The land at North Stoneham Farm became the northern end of Southampton Municipal Airport which officially opened in 1932.
The current Ford factory beside Southampton Airport was used to assemble Spitfire fighters during World War II before they were flown out of the airport - re-commissioned as HMS Raven - to their squadrons taking part in the Battle of Britain.
Southampton Airport in the 60s
In the post-war period, commercial airline services grew - a new hard runway in the 1960s meant the airport was suitable for the new generation of jet aircraft.
Colin Van Geffen said: "Southampton is a heartland of aviation development - there was more aviation companies here than anywhere else in the world. Our heritage is rich in the skills, development, technology and the production of aircraft."

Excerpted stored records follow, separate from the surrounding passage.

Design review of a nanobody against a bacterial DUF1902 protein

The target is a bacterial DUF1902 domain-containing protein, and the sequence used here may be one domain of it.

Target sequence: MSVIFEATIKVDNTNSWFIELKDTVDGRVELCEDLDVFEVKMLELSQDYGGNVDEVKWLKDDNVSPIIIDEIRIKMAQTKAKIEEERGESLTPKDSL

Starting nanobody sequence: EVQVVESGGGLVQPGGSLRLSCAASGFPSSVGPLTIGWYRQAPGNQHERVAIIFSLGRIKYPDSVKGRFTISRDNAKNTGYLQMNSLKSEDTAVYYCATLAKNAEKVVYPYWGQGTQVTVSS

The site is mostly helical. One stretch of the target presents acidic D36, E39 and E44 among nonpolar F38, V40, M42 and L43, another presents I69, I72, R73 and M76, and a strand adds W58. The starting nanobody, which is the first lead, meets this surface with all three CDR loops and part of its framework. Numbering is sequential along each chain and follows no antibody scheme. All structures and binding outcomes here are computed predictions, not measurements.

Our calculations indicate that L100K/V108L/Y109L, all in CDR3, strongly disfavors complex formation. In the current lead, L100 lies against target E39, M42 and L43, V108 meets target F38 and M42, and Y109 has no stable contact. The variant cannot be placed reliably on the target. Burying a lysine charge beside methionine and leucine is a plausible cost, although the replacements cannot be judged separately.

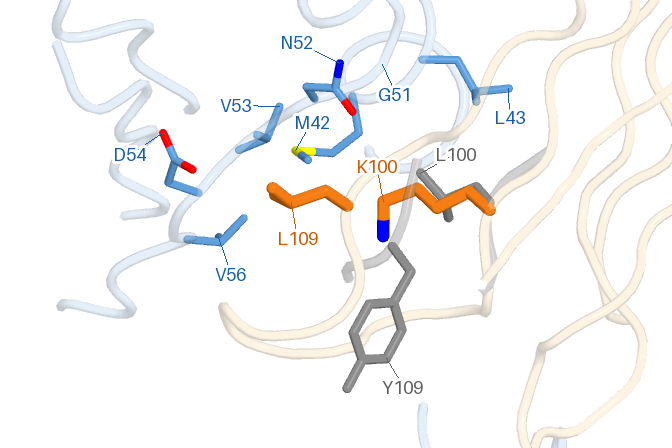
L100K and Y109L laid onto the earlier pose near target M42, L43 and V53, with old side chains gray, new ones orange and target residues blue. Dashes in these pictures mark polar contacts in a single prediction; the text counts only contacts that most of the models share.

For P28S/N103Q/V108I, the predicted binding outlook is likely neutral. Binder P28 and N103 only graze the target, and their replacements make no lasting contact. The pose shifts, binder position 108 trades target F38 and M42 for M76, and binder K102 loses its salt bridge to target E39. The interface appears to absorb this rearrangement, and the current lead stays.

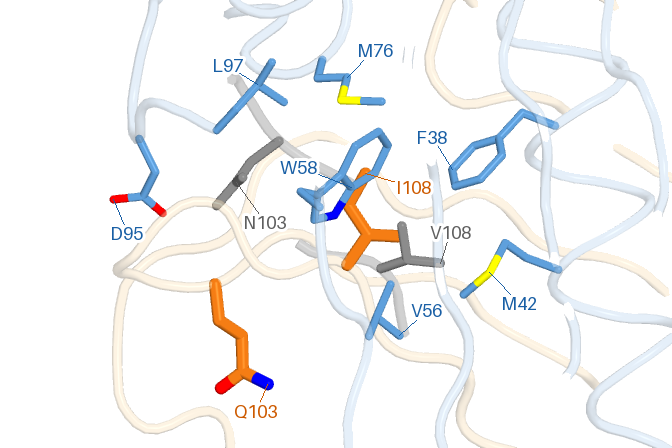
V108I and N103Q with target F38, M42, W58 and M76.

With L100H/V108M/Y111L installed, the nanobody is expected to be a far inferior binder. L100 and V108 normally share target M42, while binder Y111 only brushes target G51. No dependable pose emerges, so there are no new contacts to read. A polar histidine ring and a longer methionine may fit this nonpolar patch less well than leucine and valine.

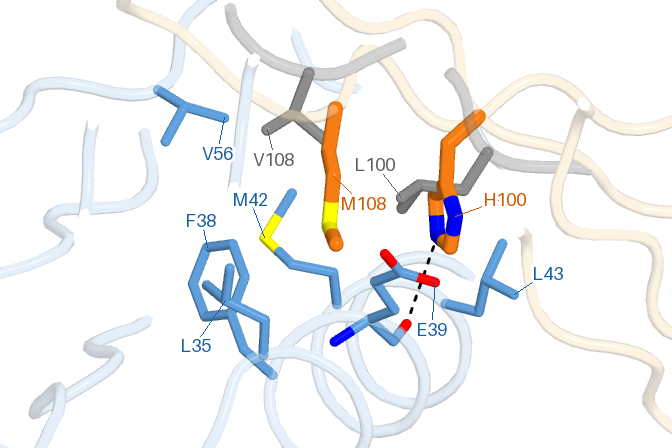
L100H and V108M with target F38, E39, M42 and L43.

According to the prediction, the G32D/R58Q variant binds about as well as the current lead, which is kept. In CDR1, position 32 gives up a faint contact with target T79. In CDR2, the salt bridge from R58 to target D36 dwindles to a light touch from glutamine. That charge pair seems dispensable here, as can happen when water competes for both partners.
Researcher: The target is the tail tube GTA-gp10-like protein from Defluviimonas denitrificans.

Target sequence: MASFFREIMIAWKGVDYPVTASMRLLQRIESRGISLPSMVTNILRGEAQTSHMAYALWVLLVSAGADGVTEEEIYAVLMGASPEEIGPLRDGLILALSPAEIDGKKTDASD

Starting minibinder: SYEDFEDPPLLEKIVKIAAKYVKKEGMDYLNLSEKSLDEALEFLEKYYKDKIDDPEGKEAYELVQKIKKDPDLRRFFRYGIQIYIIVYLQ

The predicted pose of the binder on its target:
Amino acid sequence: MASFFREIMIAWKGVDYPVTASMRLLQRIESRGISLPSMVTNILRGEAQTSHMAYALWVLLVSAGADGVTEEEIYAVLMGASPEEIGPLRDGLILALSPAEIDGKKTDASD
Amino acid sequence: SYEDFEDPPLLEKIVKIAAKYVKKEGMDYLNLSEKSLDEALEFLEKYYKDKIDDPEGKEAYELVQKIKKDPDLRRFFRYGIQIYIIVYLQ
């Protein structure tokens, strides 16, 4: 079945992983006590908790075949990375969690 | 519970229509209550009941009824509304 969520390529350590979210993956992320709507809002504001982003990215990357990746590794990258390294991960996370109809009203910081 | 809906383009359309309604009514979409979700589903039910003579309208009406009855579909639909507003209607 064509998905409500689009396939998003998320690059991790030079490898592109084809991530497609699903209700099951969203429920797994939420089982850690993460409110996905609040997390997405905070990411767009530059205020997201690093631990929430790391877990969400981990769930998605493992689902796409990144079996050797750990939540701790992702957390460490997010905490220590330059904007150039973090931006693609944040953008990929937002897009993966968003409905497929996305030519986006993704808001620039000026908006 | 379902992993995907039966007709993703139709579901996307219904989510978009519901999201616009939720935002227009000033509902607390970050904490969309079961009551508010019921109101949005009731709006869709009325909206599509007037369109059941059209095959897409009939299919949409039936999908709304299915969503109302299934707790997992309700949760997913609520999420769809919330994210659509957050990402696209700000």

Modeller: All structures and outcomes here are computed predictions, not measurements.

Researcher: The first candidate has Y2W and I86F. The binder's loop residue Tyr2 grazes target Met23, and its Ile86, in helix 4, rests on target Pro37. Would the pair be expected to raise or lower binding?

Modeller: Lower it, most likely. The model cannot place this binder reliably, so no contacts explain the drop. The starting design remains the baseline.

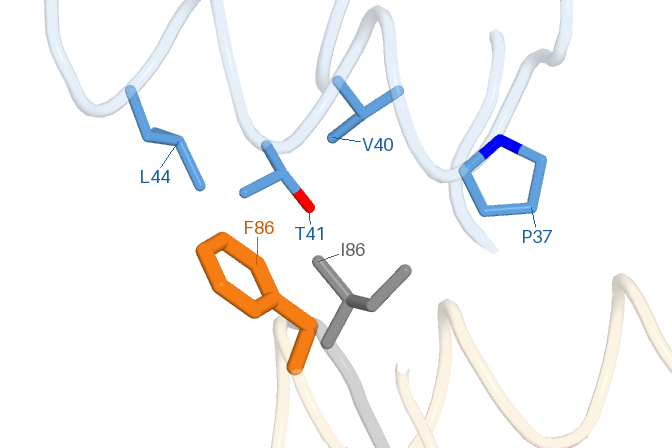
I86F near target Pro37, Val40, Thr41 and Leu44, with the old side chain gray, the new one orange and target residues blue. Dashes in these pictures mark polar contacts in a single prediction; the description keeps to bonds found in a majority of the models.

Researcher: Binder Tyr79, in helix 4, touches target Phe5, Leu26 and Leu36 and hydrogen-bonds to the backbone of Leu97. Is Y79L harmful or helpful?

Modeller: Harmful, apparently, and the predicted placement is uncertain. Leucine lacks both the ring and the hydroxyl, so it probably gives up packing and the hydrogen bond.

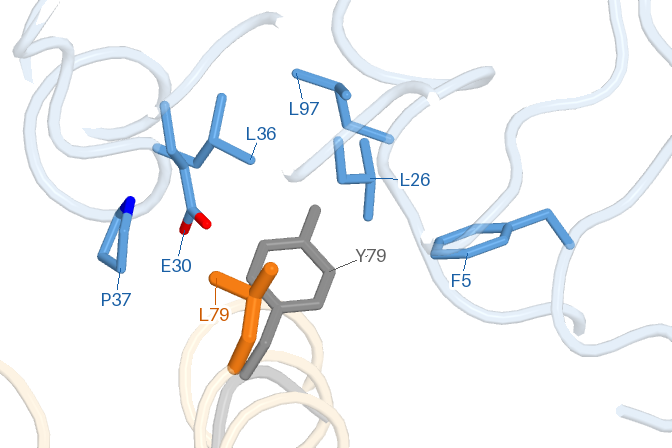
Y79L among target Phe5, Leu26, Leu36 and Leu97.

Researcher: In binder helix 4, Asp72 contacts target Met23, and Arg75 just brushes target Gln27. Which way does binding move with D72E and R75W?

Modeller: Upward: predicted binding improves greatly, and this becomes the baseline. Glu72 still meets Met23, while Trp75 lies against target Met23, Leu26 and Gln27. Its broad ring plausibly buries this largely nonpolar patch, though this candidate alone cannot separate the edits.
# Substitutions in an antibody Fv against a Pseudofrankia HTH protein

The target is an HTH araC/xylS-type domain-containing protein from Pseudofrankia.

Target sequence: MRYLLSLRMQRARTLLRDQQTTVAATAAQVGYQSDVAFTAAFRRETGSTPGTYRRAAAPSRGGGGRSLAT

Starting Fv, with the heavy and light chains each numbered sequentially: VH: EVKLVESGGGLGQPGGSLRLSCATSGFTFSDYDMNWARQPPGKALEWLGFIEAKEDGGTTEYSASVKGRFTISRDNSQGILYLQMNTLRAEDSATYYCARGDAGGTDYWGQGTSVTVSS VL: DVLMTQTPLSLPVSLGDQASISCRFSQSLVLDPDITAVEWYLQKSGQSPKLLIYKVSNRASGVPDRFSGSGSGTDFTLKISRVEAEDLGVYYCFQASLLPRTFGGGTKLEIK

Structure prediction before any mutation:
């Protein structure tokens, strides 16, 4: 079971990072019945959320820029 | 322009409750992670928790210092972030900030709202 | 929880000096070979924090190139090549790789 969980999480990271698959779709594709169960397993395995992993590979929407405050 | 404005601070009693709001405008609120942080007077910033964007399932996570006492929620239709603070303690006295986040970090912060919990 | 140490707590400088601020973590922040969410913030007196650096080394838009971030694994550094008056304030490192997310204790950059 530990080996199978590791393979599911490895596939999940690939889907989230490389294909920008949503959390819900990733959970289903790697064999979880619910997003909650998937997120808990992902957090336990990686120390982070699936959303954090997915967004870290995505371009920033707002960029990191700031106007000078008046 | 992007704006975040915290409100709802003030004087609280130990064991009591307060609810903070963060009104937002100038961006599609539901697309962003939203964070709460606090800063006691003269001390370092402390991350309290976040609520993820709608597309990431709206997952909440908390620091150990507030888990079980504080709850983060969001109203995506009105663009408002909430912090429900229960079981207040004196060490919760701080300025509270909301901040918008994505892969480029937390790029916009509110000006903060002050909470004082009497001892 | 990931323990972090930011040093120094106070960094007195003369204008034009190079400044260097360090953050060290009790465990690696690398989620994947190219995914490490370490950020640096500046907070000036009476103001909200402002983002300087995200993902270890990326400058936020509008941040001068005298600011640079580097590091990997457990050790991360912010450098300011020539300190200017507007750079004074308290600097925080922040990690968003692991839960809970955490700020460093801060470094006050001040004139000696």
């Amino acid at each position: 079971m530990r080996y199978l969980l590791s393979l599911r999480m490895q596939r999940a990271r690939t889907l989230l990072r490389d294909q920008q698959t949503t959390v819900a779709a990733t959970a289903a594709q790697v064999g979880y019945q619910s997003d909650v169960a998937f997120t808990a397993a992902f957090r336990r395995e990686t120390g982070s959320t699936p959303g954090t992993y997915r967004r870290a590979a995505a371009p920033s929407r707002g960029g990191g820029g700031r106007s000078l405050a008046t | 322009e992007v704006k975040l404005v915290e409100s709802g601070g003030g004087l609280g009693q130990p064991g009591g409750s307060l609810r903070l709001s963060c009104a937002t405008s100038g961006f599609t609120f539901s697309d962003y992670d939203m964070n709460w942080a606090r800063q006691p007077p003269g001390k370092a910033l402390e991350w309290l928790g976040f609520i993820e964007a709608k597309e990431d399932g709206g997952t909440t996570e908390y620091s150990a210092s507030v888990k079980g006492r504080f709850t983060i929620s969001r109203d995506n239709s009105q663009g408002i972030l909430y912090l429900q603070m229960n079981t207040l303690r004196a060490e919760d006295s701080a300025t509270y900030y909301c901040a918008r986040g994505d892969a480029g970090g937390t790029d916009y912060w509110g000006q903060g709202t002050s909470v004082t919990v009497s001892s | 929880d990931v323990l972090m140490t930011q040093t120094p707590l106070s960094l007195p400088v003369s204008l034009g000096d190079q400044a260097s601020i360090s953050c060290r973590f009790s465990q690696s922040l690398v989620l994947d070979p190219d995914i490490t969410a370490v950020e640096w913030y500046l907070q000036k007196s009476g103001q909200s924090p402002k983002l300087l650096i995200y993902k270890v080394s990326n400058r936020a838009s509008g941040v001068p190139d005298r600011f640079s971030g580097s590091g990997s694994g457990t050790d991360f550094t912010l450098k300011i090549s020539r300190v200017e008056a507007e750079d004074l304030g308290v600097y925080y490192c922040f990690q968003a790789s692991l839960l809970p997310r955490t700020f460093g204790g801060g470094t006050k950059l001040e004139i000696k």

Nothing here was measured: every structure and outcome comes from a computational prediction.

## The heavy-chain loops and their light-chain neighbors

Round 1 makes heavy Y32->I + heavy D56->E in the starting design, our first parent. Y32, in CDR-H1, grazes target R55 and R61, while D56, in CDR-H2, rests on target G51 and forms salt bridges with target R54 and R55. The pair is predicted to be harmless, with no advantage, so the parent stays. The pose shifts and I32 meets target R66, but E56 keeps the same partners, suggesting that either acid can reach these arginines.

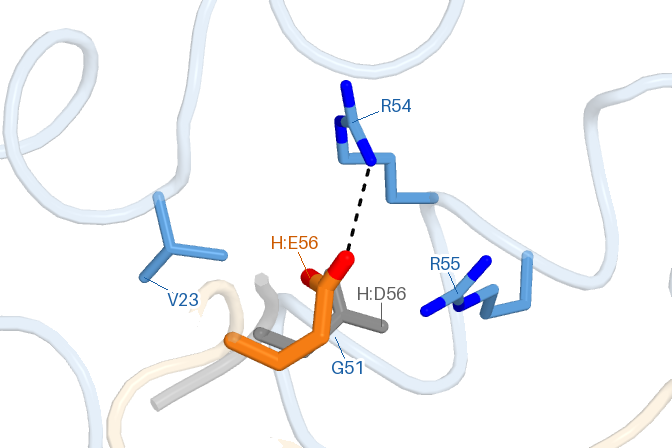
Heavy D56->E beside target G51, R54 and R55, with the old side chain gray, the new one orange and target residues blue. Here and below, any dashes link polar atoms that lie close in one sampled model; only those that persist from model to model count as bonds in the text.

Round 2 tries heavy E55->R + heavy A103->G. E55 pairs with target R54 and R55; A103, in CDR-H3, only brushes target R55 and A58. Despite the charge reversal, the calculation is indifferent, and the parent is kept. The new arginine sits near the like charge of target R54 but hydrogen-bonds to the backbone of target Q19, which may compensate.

Southampton International Airport has continued to expand - with a new passenger terminal opened in 1994, a £3 million runway upgrade in 2000 and the growth of regional airlines like Flybe, Blue Islands and Eastern Airlines contributing to the airport's growth.
Southampton airport in the 1990s
With 900 flights a week to UK and European destinations, employing 1,200 people the airport is still a major contributor to the local community.
Most of the airports regular users come from the local business community.
David Tipple, director of Southampton and Fareham Chamber of Commerce, said: "It puts Southampton on the map in Europe - Southampton flies to 50 airports so that's 50 places in Europe Southampton businesses can do businesses with.
"It doesn't require you to hack all the way up to Heathrow and Gatwick - so it saves time and it saves money."
A series of special events are taking place to mark the centenary of Edwin Moon's first flight. The view from the skies over Stoneham is now very different to when Moon first took off, but the first faltering flight is still a key part of the region's aviation heritage.